The Irony of the Cross | Crucified with Christ
Many are drawn to Jesus for comfort, healing, and forgiveness. yet it as "Christ crucified" we find him disturbing, disrupting our expectations and dreams about God. All is well until we understand where he is going. Then “following Jesus" becomes our greatest dilemma.
As the cross moves us to contemplate the death of a “self" and what it might mean to us personally, the cross becomes just as much a horror to us as it was to the twelve disciples. As Dietrich Bonhoeffer said, “When Christ calls a man he bids him come and die". Only faith, the very thing the cross will give those who are willing to be willing, only faith can see the true joy of abiding in Him who hung on a cross precisely because He willed himself to abide with us. Such love is more rare and yet more satisfying than we imagine.
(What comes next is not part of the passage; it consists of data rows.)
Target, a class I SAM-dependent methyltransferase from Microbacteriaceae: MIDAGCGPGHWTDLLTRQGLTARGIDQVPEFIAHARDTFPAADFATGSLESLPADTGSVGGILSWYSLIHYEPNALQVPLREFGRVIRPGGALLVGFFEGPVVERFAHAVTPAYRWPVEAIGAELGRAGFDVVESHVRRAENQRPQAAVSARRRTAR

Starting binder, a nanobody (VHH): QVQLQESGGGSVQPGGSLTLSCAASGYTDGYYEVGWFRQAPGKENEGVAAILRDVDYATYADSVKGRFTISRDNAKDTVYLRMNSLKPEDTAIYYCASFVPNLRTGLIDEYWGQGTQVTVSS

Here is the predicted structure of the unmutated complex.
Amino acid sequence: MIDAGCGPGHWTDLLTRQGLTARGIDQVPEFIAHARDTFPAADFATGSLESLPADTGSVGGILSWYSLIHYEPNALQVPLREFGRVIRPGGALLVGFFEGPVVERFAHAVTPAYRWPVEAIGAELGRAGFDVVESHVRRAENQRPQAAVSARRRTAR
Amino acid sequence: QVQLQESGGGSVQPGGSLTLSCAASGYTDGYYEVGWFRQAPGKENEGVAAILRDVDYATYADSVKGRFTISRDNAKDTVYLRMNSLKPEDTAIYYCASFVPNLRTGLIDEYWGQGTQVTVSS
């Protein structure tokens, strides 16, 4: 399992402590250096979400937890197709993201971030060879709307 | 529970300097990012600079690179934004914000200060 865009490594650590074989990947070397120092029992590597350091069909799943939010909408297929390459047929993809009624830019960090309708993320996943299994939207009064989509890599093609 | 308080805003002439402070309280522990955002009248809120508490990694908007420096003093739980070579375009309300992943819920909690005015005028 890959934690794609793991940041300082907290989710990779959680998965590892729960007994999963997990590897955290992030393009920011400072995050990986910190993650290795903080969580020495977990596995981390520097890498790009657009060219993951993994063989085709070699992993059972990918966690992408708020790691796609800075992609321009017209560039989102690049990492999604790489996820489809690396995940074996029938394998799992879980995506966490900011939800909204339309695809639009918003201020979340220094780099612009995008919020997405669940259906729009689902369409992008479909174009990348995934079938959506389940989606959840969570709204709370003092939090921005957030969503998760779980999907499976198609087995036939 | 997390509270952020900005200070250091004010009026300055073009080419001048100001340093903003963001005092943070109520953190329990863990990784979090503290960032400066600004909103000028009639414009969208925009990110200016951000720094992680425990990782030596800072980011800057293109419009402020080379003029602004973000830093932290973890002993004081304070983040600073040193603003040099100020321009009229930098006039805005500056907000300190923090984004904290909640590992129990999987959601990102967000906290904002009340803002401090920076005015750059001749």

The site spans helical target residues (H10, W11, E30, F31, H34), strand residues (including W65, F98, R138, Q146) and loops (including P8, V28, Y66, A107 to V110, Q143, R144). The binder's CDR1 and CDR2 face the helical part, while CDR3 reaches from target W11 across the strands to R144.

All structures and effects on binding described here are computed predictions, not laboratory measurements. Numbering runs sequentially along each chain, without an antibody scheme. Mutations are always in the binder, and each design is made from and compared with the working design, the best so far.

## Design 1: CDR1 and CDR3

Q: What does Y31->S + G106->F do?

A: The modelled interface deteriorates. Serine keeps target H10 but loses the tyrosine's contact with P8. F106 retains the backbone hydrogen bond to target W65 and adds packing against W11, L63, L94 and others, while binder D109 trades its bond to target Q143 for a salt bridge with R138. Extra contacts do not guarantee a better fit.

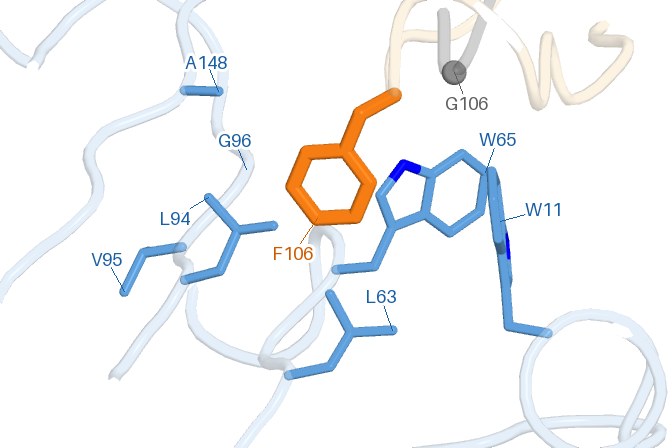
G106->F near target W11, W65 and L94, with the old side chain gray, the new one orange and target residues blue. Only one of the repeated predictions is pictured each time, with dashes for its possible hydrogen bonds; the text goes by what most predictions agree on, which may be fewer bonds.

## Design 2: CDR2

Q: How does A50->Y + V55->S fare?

Following Jesus teaches us that getting close to our enemies out of love for them is as dangerous to us as it was to him. We too will face humiliation, rejection, and suffering. We come to him for the forgiveness of sins, for him to bear them in himself. Then, being forgiven, we are startled to learn that we too must bear the sins of others. We have both in Christ, the death of self and a new creation where the many become one in spirit through Him.
For myself, I was doing okay until the message started to sink in. The gospel is good news to the suffering and bad news to those who despise the suffering rather than the sin. That has been and remains my own experience, my own battle with self and need for the faith that only Christ can inspire in me. I run from suffering. Yet, I need the very thing I fear the most, to abide with him at Calvary.
For some time Galatians 2.20 has fascinated me, challenged me, troubled me, and been my hope.
“I have been crucified with Christ; it is no longer I who live, but Christ lives in me; and the life which I now live in the flesh I live by faith in the Son of God, who loved me and gave Himself for me."
Is this really the experience I want everyday? Is this the Jesus I want to be with and want to be like, He who is crucified to the world and the world to him? (Gal. 6.14)
Who do we know who can say with the apostle Paul, “From now on let no one trouble me, for I bear in my body the marks of the Lord Jesus."? (Gal. 6.17). Yet this was not meant to be the way of a few. He taught that all discipleship was bearing the burdens of others (Gal. 6.3), “so fulfilling the law of Christ". In doing so we are compelled to identify with their sinful state as wounded healers.
And along this same line is a profound paradox to contemplate, again only resolved by faith, not by logic:
“We have this treasure in earthen vessels, that the excellence of the power may be of God and not of us. We are hard-pressed on every side, yet not crushed; we are perplexed, but not in despair; persecuted, but not forsaken; struck down, but not destroyed— always carrying about in the body the dying of the Lord Jesus, that the life of Jesus also may be manifested in our body. For we who live are always delivered to death for Jesus’ sake, that the life of Jesus also may be manifested in our mortal flesh. So then death is working in us, but life in you." II Cor. 4.7-12
Ironic this, that cheap grace appears to have conquered the costly grace of the cross, yet it is only the devil’s deception. Christ has a “great multitude" hidden still in the bowels of the earth, in the places pride and pleasure does not even bother to look. I believe the saints of God will appear from among those thought most cursed by the world, the same despised lepers, blind, maimed, poor, and outcast that were an embarrassment to everyone but Jesus.